--- Available data ---
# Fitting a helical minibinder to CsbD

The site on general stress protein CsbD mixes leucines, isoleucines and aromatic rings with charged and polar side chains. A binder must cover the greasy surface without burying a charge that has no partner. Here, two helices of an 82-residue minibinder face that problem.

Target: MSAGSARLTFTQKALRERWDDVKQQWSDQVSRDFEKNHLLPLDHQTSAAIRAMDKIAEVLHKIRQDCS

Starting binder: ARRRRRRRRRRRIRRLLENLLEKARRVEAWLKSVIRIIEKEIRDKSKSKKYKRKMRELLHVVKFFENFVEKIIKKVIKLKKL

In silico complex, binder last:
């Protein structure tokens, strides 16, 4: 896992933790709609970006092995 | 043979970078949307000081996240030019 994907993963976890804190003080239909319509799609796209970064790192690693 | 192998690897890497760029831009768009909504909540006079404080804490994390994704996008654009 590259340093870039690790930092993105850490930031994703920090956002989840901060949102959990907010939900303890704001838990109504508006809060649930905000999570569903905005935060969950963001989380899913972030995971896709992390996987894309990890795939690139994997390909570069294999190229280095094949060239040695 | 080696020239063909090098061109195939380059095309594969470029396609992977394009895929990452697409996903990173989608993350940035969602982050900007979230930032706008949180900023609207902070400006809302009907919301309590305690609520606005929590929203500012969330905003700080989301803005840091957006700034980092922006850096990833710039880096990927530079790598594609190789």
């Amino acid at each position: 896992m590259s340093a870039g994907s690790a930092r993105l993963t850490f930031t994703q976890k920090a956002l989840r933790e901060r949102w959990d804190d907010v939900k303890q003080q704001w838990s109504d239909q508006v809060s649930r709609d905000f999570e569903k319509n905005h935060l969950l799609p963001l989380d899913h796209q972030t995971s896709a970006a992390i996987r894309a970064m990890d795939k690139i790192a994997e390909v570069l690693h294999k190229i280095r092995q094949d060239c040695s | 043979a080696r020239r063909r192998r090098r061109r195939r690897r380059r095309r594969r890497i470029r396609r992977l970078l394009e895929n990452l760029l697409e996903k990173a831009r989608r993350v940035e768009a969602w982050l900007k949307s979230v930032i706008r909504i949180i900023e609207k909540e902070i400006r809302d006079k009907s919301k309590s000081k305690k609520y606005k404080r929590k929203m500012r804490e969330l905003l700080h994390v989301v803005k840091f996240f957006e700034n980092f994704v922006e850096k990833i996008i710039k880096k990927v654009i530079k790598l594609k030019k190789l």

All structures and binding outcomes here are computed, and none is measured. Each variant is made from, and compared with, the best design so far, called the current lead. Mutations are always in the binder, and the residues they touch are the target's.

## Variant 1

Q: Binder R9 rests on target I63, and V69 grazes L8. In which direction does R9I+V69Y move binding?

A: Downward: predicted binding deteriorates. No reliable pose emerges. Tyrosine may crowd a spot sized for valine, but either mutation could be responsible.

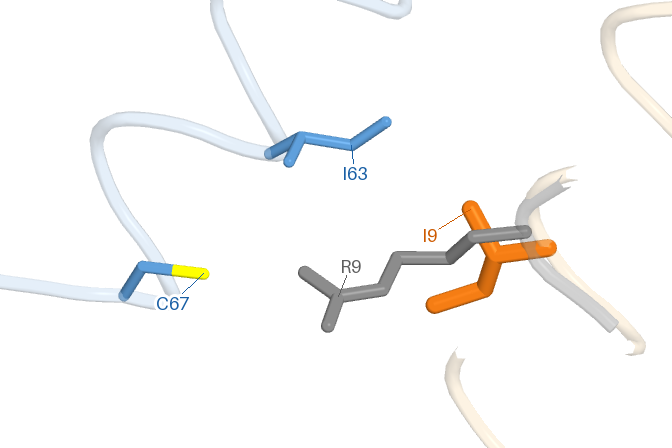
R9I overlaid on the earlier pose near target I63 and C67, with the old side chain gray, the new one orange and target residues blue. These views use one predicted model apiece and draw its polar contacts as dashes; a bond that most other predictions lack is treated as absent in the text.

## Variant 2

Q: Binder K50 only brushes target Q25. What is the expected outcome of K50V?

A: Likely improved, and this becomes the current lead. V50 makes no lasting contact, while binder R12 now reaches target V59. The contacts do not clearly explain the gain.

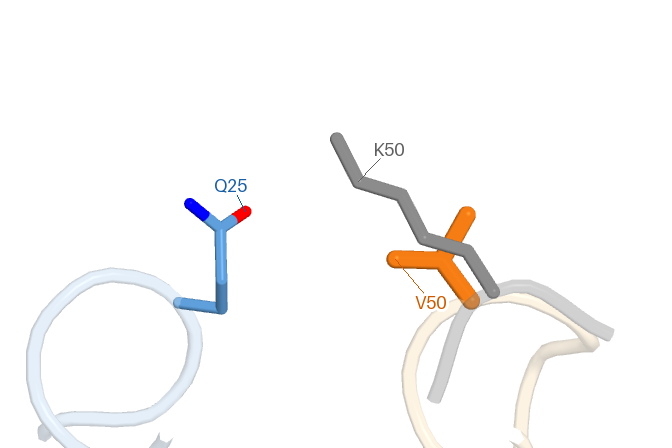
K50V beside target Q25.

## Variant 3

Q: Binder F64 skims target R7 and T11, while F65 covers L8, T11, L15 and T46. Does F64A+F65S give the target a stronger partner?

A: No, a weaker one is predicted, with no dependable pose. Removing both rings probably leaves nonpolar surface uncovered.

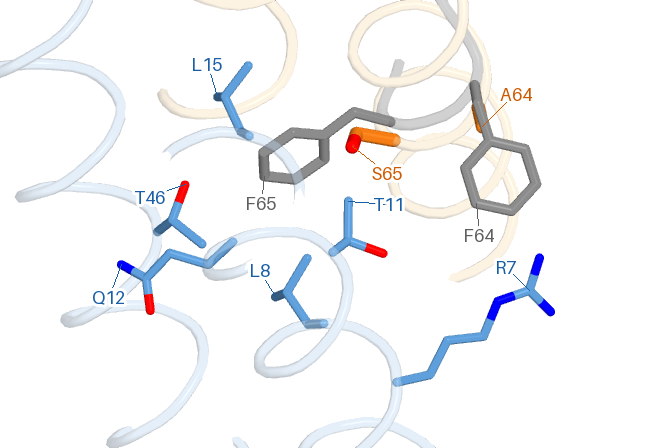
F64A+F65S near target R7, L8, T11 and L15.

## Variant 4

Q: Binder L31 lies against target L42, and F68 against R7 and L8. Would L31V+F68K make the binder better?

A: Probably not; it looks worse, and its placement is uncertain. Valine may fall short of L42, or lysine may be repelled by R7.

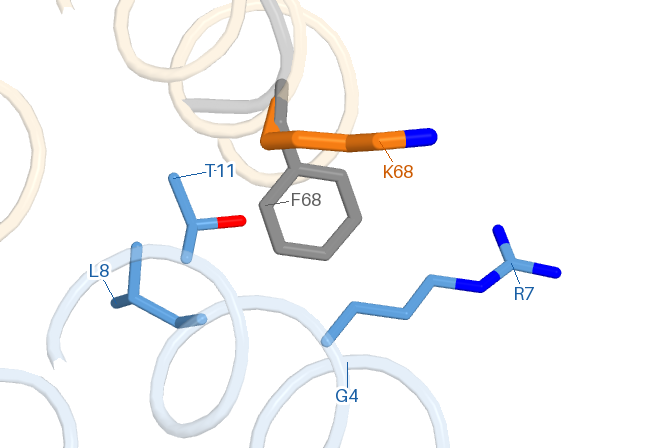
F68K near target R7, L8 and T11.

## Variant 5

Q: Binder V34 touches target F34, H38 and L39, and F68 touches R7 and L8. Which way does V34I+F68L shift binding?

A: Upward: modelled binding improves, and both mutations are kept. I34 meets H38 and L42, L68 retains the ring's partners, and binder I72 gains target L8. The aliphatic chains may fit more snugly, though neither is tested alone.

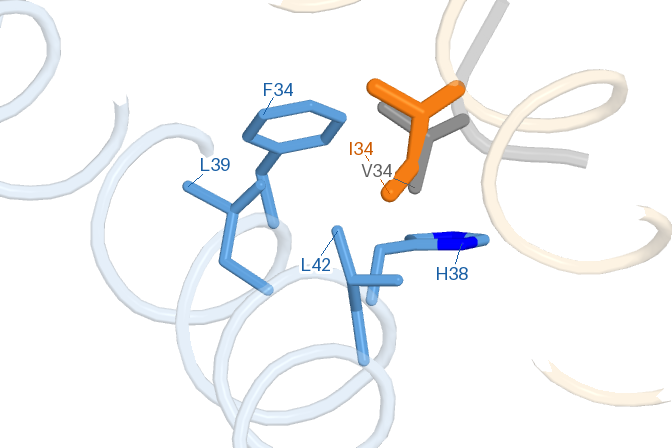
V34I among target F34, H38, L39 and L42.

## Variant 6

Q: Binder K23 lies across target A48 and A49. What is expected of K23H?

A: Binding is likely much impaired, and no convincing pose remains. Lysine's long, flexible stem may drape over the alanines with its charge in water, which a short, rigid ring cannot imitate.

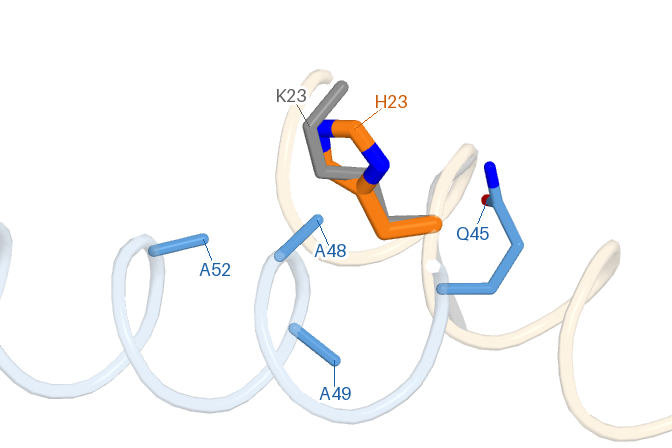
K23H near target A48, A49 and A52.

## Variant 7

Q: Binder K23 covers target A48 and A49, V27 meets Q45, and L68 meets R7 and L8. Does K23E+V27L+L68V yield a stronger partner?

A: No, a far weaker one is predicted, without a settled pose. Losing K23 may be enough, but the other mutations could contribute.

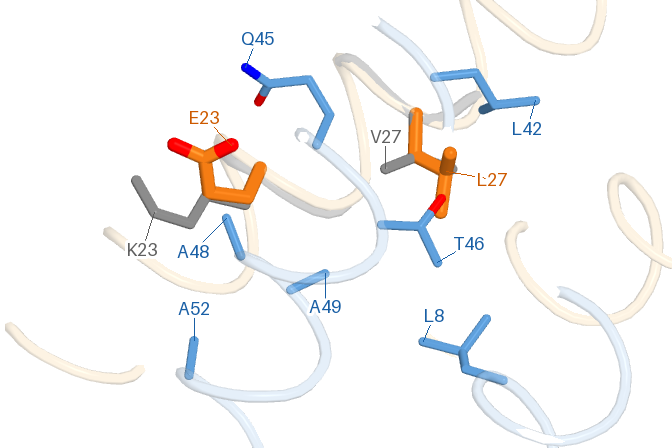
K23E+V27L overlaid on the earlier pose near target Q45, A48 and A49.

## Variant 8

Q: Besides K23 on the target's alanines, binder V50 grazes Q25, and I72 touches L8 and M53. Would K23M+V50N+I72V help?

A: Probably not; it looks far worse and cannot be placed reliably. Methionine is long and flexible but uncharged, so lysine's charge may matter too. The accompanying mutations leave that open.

--- Task objective ---
In the listing above, find each line containing "covers" and copy it.

--- Answer below ---
Q: Binder F64 skims target R7 and T11, while F65 covers L8, T11, L15 and T46. Does F64A+F65S give the target a stronger partner?
Q: Binder K23 covers target A48 and A49, V27 meets Q45, and L68 meets R7 and L8. Does K23E+V27L+L68V yield a stronger partner?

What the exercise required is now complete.